■ **What to produce**: A copy is needed of each line in the records that has the word "counts".

■ **Input for this task**:
▼

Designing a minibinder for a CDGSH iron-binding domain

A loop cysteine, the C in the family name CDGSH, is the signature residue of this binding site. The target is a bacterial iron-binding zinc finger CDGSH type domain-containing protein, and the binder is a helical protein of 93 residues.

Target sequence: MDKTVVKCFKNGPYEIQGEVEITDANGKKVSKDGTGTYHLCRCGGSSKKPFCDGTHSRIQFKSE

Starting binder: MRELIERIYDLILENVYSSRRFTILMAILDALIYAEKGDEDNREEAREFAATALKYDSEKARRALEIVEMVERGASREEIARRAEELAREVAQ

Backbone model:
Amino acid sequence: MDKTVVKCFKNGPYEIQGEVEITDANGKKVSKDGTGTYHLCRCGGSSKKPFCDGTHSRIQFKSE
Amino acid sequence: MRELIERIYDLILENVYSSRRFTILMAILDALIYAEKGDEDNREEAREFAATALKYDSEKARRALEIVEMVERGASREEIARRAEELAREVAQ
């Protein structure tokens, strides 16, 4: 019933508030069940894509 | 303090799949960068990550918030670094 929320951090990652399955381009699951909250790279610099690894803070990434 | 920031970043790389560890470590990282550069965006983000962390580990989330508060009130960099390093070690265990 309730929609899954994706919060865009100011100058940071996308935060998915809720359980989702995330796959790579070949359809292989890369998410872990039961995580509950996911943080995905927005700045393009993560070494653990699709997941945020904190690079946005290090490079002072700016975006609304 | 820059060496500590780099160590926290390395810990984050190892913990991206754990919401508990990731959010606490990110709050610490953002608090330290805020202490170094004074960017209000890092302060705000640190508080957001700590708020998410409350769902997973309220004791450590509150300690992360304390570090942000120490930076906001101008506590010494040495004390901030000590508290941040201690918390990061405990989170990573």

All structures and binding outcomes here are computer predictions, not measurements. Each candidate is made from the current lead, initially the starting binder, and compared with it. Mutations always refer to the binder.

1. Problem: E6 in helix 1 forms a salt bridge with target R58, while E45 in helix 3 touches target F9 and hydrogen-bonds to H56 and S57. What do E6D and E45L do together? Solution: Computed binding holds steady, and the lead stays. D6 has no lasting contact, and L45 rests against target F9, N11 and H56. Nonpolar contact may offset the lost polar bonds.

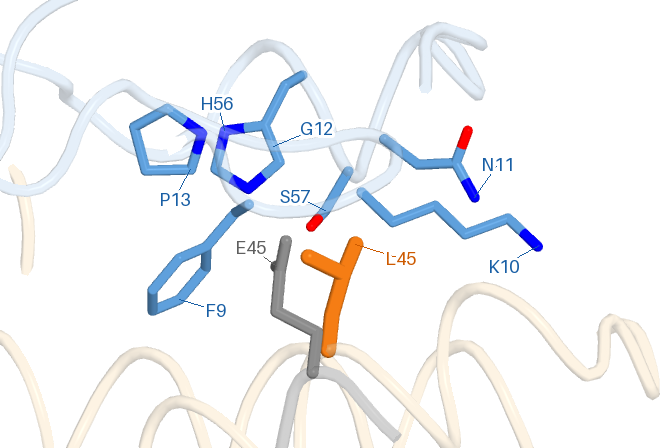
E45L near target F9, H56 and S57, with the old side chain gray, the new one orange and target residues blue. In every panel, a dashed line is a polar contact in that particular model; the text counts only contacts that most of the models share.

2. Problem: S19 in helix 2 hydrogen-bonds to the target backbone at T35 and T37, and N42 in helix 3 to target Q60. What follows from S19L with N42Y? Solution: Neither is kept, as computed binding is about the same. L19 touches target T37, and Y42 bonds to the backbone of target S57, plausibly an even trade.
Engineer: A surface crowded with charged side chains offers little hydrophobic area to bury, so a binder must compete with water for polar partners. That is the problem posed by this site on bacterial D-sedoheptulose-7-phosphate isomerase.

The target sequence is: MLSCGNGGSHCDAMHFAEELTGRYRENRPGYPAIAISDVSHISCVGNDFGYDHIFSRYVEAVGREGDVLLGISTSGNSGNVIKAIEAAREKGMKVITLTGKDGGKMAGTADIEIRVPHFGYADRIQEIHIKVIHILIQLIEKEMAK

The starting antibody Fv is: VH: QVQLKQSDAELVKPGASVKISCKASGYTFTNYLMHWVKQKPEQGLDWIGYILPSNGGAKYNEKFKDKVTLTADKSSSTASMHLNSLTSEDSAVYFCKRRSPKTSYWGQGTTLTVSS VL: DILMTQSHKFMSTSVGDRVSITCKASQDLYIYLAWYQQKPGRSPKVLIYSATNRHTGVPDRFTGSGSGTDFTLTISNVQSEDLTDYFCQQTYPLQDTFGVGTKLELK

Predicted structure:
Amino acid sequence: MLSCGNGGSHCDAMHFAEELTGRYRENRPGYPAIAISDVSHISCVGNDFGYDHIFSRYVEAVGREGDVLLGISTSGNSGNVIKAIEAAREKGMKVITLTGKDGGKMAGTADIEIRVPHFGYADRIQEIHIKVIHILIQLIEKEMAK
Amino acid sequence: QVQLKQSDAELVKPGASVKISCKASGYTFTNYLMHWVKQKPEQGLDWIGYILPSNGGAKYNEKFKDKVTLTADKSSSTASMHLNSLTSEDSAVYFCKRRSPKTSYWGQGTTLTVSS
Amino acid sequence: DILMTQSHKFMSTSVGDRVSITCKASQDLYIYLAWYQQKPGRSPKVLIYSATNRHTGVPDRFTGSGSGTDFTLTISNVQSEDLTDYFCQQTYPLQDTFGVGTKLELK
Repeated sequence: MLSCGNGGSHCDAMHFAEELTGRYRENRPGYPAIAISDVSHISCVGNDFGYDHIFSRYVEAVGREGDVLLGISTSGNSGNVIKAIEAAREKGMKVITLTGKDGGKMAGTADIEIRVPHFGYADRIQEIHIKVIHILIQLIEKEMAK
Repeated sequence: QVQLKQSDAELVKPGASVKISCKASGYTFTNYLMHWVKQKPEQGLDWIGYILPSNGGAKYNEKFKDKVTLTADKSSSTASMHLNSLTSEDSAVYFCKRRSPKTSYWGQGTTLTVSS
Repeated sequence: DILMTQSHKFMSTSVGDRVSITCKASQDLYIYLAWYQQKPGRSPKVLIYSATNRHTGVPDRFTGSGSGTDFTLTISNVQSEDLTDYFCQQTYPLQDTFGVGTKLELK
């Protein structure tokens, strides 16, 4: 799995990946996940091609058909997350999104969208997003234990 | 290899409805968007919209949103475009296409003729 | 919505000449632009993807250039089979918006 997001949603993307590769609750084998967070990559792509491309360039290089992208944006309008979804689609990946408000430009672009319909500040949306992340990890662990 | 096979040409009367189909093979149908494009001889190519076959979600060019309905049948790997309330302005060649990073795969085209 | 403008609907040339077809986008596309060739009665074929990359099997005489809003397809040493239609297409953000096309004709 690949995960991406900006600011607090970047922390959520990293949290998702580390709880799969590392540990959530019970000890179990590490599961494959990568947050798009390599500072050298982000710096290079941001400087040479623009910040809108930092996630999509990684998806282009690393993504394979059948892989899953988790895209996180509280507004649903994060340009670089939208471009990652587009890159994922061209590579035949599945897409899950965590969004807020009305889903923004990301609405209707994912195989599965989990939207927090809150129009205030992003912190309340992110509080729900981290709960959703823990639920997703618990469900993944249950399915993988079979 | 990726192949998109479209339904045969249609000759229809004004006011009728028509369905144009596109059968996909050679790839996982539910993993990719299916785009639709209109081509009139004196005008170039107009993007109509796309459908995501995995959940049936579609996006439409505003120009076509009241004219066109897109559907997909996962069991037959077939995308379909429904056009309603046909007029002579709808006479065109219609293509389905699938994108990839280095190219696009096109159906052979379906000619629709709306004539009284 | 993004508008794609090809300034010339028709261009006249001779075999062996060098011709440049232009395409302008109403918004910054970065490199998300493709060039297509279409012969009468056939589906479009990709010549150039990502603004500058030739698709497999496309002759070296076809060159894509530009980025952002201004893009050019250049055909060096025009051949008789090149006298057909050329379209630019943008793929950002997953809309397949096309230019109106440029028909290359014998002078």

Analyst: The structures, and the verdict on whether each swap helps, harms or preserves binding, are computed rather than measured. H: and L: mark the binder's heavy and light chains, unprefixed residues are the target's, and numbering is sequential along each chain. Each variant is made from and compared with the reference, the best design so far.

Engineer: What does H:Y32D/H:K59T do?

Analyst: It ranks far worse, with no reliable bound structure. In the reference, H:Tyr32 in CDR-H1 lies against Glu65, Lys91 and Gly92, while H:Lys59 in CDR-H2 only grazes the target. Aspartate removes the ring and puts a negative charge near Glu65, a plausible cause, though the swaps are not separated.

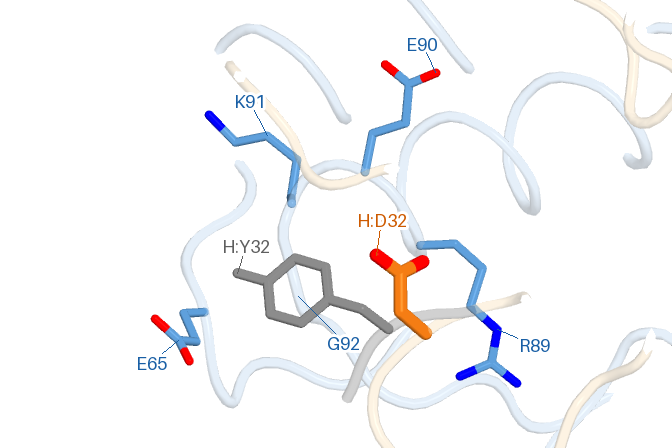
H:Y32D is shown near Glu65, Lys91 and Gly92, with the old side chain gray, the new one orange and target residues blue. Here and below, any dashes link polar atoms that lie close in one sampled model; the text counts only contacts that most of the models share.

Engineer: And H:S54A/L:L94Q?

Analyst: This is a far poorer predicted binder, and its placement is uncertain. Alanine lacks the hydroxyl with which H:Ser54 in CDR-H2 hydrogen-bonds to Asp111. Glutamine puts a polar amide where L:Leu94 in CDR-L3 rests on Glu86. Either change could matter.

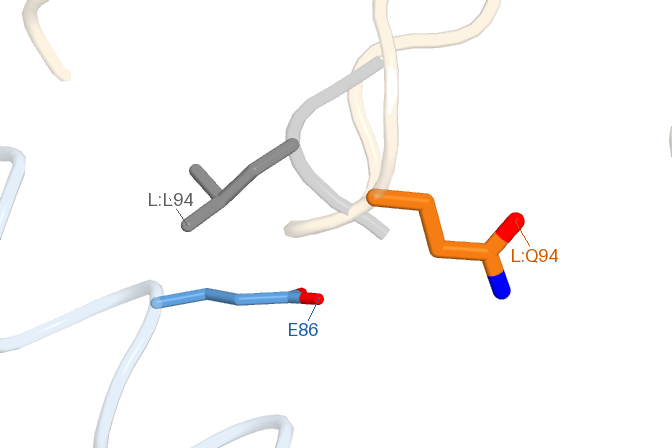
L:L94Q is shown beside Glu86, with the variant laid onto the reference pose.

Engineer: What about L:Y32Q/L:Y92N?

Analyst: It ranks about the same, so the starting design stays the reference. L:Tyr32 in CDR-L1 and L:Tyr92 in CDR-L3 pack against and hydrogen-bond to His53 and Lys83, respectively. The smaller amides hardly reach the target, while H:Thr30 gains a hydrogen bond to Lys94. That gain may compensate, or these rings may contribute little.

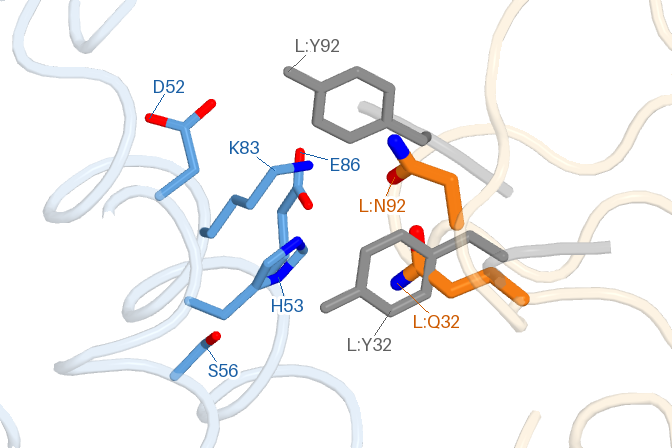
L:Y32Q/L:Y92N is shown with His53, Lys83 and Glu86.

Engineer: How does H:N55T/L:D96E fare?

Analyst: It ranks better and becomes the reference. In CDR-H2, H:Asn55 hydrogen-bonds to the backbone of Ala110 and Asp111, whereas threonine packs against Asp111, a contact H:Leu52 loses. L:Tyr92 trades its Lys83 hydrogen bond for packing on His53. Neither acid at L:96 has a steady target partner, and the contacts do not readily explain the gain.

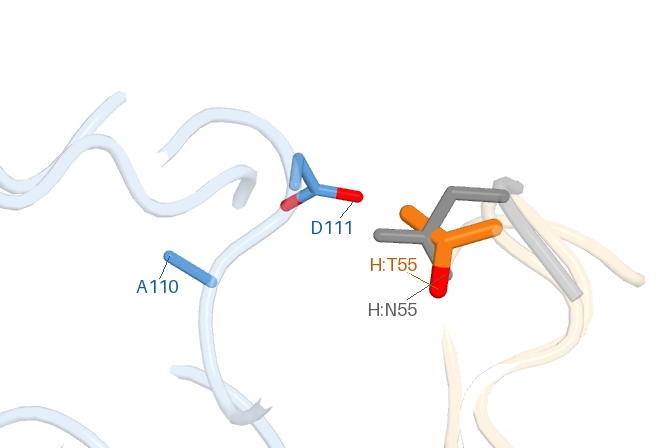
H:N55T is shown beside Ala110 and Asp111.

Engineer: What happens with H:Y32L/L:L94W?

▲

■ **Exercise output**:
E45L near target F9, H56 and S57, with the old side chain gray, the new one orange and target residues blue. In every panel, a dashed line is a polar contact in that particular model; the text counts only contacts that most of the models share.
H:Y32D is shown near Glu65, Lys91 and Gly92, with the old side chain gray, the new one orange and target residues blue. Here and below, any dashes link polar atoms that lie close in one sampled model; the text counts only contacts that most of the models share.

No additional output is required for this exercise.